2.3.5. Leveranciersvergunning en -verplichtingen

De vereniging is de lokale leverancier in het experimentgebied. De vereniging heeft daartoe een vergunning als bedoeld in artikel 95a, eerste lid, van de wet (artikel 14, aanhef), waaraan voorschriften kunnen worden verbonden en die in voorkomend geval kan worden ingetrokken (artikel 14, onderdeel c). De vereniging is niet gehouden om ook buiten het experimentgebied te leveren (artikel 14, onderdeel a). Als keerzijde van deze afwijking van de wet vloeit uit de positie van de vereniging als lokale leverancier voort dat de vereniging alleen aan de deelnemers van het experiment levert en de nodige betalingen voor systeemdiensten op zich neemt.

Een leverancier, die op verzoek van een afnemer in het experimenteergebied elektriciteit levert (derden-toegang), is niet verplicht om alle bedragen als gevolg van wettelijke taken te factureren (artikel 15). De vereniging is daarvoor verantwoordelijk. De landelijk netbeheerder brengt het tarief voor systeemdiensten voor het project bij de vereniging in rekening.

Hiermee zijn verplichtingen die de wet oplegt, verdeelt over verschillende partijen, namelijk de vereniging en de leverancier die in voorkomend geval op verzoek van een afnemer elektriciteit levert. Uit overleg met verschillende deskundigen is gebleken dat dit administratief uitvoerbaar is.

2.3.6. Producentenverplichting

De vereniging heeft productie-installaties in het experimenteergebied in beheer. De vereniging fungeert als producent. Deze producent levert aan de leverancier in het experimenteergebied en kan eventuele overschotten ook aan leveranciers buiten het experimenteergebied aanbieden. De producent draagt programmaverantwoordelijkheid en mag slechts productie-installaties tot een

(15)

maximaal gezamenlijk vermogen van 5 MW aan het net verbinden. Hiermee wordt voorkomen dat de vereniging als grootschalige productie-installatie gaat functioneren.

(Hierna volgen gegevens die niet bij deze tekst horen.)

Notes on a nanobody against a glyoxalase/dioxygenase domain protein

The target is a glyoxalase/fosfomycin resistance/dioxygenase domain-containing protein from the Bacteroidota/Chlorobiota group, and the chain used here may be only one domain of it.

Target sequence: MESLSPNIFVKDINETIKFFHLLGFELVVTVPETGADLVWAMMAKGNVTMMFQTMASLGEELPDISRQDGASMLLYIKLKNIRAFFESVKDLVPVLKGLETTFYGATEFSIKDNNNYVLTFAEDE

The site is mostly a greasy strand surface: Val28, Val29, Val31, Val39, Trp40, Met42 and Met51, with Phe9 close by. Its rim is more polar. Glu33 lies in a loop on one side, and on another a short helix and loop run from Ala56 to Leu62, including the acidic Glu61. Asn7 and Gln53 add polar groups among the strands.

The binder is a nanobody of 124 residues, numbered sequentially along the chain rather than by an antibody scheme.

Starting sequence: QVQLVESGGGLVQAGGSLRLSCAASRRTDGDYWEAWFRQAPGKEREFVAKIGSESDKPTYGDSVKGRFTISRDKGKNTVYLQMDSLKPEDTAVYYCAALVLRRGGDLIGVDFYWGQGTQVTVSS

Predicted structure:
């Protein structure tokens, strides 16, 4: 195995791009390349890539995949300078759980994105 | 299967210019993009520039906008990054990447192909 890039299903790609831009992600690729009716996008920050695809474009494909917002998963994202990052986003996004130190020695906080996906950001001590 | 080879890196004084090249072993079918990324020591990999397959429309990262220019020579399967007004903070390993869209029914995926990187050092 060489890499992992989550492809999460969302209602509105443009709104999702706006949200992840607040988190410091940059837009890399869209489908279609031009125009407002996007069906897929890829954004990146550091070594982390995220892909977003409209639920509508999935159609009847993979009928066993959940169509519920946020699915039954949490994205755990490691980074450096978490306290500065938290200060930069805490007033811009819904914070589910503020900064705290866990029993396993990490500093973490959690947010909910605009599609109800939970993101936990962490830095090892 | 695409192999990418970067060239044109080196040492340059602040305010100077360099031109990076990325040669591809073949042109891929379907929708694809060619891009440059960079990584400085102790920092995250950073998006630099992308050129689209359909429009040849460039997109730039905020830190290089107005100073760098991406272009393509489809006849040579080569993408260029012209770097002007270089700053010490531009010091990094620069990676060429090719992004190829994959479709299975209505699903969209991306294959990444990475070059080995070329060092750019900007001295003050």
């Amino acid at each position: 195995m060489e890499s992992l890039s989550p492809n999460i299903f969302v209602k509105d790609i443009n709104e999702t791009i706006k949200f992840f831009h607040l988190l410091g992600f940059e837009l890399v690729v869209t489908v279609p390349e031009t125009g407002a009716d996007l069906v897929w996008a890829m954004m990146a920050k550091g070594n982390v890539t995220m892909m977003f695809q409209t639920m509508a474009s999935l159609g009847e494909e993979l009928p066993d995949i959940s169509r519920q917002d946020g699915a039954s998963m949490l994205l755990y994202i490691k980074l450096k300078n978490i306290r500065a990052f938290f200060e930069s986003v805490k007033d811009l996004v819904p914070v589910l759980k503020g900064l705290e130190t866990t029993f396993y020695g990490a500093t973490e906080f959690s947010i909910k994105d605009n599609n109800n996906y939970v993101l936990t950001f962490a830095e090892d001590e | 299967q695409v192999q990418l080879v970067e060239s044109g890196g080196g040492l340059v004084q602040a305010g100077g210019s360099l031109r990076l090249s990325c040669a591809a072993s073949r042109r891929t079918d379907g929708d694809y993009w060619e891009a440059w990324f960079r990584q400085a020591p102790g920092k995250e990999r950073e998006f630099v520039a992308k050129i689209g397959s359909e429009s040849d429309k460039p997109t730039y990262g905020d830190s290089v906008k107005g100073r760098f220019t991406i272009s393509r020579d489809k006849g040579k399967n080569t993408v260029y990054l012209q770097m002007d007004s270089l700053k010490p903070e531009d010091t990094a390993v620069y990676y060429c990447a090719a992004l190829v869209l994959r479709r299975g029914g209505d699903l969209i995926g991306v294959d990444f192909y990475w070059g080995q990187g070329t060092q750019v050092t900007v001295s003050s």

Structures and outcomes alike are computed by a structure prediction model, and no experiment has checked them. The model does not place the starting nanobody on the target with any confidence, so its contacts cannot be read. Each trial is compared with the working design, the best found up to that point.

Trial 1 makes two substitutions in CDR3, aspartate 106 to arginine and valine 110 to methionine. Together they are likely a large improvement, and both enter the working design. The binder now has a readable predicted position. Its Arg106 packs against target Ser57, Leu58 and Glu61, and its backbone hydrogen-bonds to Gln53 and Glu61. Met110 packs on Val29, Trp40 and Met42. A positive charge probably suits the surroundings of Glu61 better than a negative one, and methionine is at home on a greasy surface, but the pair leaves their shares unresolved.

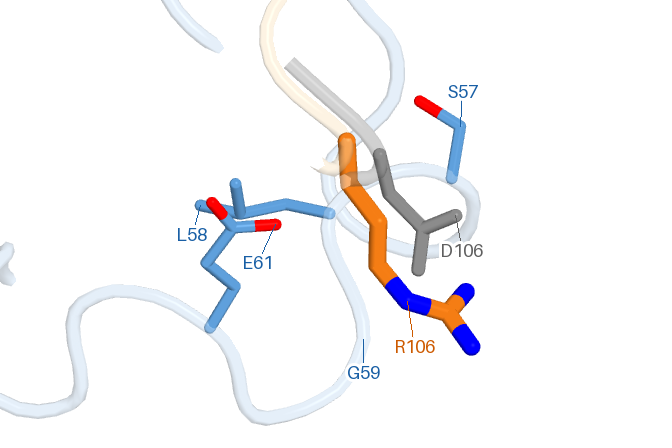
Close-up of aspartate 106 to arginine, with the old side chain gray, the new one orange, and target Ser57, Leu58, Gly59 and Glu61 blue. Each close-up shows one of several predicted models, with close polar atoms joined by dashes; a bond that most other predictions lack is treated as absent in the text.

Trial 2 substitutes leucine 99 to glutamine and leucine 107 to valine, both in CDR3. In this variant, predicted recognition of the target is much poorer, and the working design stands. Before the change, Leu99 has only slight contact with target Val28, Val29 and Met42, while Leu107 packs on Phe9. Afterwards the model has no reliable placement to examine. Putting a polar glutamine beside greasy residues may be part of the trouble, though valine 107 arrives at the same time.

2.4. Aantal en rangschikking van experimenten

Artikel 7a van de wet stelt dat in het besluit het aantal situaties wordt bepaald waarin een afwijking is toegestaan. Er moet daarbij een afweging worden gemaakt tussen het aantal verwachte

experimenten, hun diversiteit en het daarmee te bereiken leereffect enerzijds, en een beperking van uitvoeringslasten anderzijds. De regering heeft gekozen voor een tendersysteem om per jaar in beginsel 10 ‘grote’ experimenten te selecteren, waarvoor een ontheffing wordt verleend.

Voor een tendersysteem is gekozen om de meest vernieuwende projecten door te laten gaan.

Het aantal ‘kleine’ experimenten of ‘projectnetten wordt bij het besluit tot openstelling van de tender aan een nader te bepalen maximum gebonden; het uitgangspunt is een maximum van tien projecten per jaar. De minister beoordeelt deze projecten op volgorde van binnenkomst. Door de specifieke voorwaarden aan een projectnet zullen er naar verwachting minder aanvragen ingediend worden en zullen deze projecten meer eenvormig zijn. Een arbeidsintensieve vergelijking van projecten door Agentschap NL is daarom niet nodig. Bovendien ontlast deze werkwijze ook de administratieve last voor de initiatiefnemers van deze ‘kleine’ experimenten. Dit ontslaat de initiatiefnemer overigens niet zich rekenschap te geven van de criteria op basis waarvan het experiment zal worden beoordeeld..

Jaarlijks wordt een tender uitgeschreven door Agentschap NL namens de Minister van Economische Zaken. Agentschap NL beoordeelt de voorstellen, maar de verantwoordelijkheid voor de uitvoering ligt bij de indiener van de aanvraag om ontheffing. Om voor de status ‘experiment’ in aanmerking te komen, voldoet de aanvraag aan de volgende criteria:

a. De gevraagde ontheffingen zijn essentieel en doorslaggevend voor het welslagen van het experiment en kunnen niet krachtens een ander artikel van de Elektriciteitswet 1998 worden verleend, zoals bijvoorbeeld artikel 15 van de wet voor een gesloten distributiesysteem.

b. Alle afnemers zijn aangesloten op een midden- of laagspanningsnet van dezelfde regionale netbeheerder.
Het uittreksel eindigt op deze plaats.